_What you will do_
Lines below that include "Scientist" are the answer; copy each one.
◇ ◇ ◇ ◇
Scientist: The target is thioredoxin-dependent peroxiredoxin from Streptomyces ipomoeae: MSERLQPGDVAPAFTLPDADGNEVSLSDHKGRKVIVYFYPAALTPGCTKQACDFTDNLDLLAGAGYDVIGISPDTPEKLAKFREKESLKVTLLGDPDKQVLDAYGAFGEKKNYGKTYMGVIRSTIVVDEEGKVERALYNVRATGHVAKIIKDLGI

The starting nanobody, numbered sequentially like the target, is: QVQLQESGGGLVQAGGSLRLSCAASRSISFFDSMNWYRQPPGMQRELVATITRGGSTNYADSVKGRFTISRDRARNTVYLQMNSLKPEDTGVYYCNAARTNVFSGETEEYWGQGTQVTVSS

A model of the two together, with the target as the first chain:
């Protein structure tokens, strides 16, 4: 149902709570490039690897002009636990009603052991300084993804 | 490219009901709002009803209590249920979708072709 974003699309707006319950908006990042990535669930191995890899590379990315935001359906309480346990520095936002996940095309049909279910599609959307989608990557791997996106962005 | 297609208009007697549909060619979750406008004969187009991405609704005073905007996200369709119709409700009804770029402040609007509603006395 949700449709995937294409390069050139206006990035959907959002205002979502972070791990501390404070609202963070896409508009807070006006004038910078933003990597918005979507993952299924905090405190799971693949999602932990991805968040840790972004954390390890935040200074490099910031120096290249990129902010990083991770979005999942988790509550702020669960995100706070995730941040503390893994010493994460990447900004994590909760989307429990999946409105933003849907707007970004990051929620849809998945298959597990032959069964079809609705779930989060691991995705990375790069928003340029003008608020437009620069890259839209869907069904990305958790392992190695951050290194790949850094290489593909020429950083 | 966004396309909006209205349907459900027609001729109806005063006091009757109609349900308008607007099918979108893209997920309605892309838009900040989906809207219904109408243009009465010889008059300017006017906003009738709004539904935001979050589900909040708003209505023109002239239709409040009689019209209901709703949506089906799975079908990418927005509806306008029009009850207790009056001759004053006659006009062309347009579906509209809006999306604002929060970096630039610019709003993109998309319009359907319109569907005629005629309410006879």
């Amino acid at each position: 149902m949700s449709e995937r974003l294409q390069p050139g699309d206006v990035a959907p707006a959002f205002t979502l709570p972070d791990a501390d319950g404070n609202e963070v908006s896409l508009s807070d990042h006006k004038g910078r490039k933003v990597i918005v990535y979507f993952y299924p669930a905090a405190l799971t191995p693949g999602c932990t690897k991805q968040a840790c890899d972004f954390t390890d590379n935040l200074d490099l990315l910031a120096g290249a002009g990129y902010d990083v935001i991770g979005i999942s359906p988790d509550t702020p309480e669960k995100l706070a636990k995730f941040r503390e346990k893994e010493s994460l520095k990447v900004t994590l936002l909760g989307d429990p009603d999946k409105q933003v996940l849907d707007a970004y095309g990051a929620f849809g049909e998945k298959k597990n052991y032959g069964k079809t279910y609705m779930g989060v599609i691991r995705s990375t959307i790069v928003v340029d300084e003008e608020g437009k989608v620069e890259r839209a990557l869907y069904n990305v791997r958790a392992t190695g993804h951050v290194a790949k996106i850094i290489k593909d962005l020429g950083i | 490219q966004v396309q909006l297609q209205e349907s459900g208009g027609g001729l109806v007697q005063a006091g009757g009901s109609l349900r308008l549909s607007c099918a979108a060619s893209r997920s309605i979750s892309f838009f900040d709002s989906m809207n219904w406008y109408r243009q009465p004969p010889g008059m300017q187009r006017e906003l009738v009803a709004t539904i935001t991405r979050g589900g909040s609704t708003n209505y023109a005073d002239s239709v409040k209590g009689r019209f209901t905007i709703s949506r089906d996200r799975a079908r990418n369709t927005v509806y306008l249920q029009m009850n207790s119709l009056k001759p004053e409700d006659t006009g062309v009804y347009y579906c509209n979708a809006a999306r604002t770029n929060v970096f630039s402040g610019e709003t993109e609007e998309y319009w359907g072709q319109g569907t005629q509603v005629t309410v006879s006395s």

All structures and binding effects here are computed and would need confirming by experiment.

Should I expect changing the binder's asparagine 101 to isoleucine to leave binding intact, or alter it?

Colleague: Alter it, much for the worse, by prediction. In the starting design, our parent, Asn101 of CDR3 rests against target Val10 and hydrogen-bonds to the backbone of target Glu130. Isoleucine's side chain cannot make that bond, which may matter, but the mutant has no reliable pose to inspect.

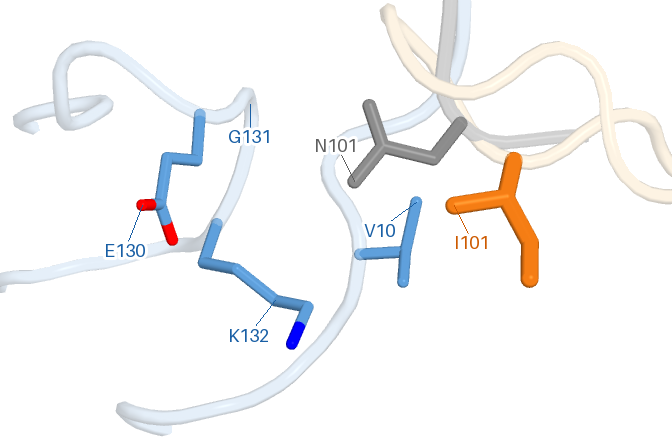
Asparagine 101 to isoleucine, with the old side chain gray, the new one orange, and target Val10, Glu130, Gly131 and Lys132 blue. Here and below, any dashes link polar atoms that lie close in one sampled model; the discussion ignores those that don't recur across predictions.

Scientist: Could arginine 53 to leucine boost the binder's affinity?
◇ ◇ ◇ ◇
_Task answer_
Scientist: The target is thioredoxin-dependent peroxiredoxin from Streptomyces ipomoeae: MSERLQPGDVAPAFTLPDADGNEVSLSDHKGRKVIVYFYPAALTPGCTKQACDFTDNLDLLAGAGYDVIGISPDTPEKLAKFREKESLKVTLLGDPDKQVLDAYGAFGEKKNYGKTYMGVIRSTIVVDEEGKVERALYNVRATGHVAKIIKDLGI
Scientist: Could arginine 53 to leucine boost the binder's affinity?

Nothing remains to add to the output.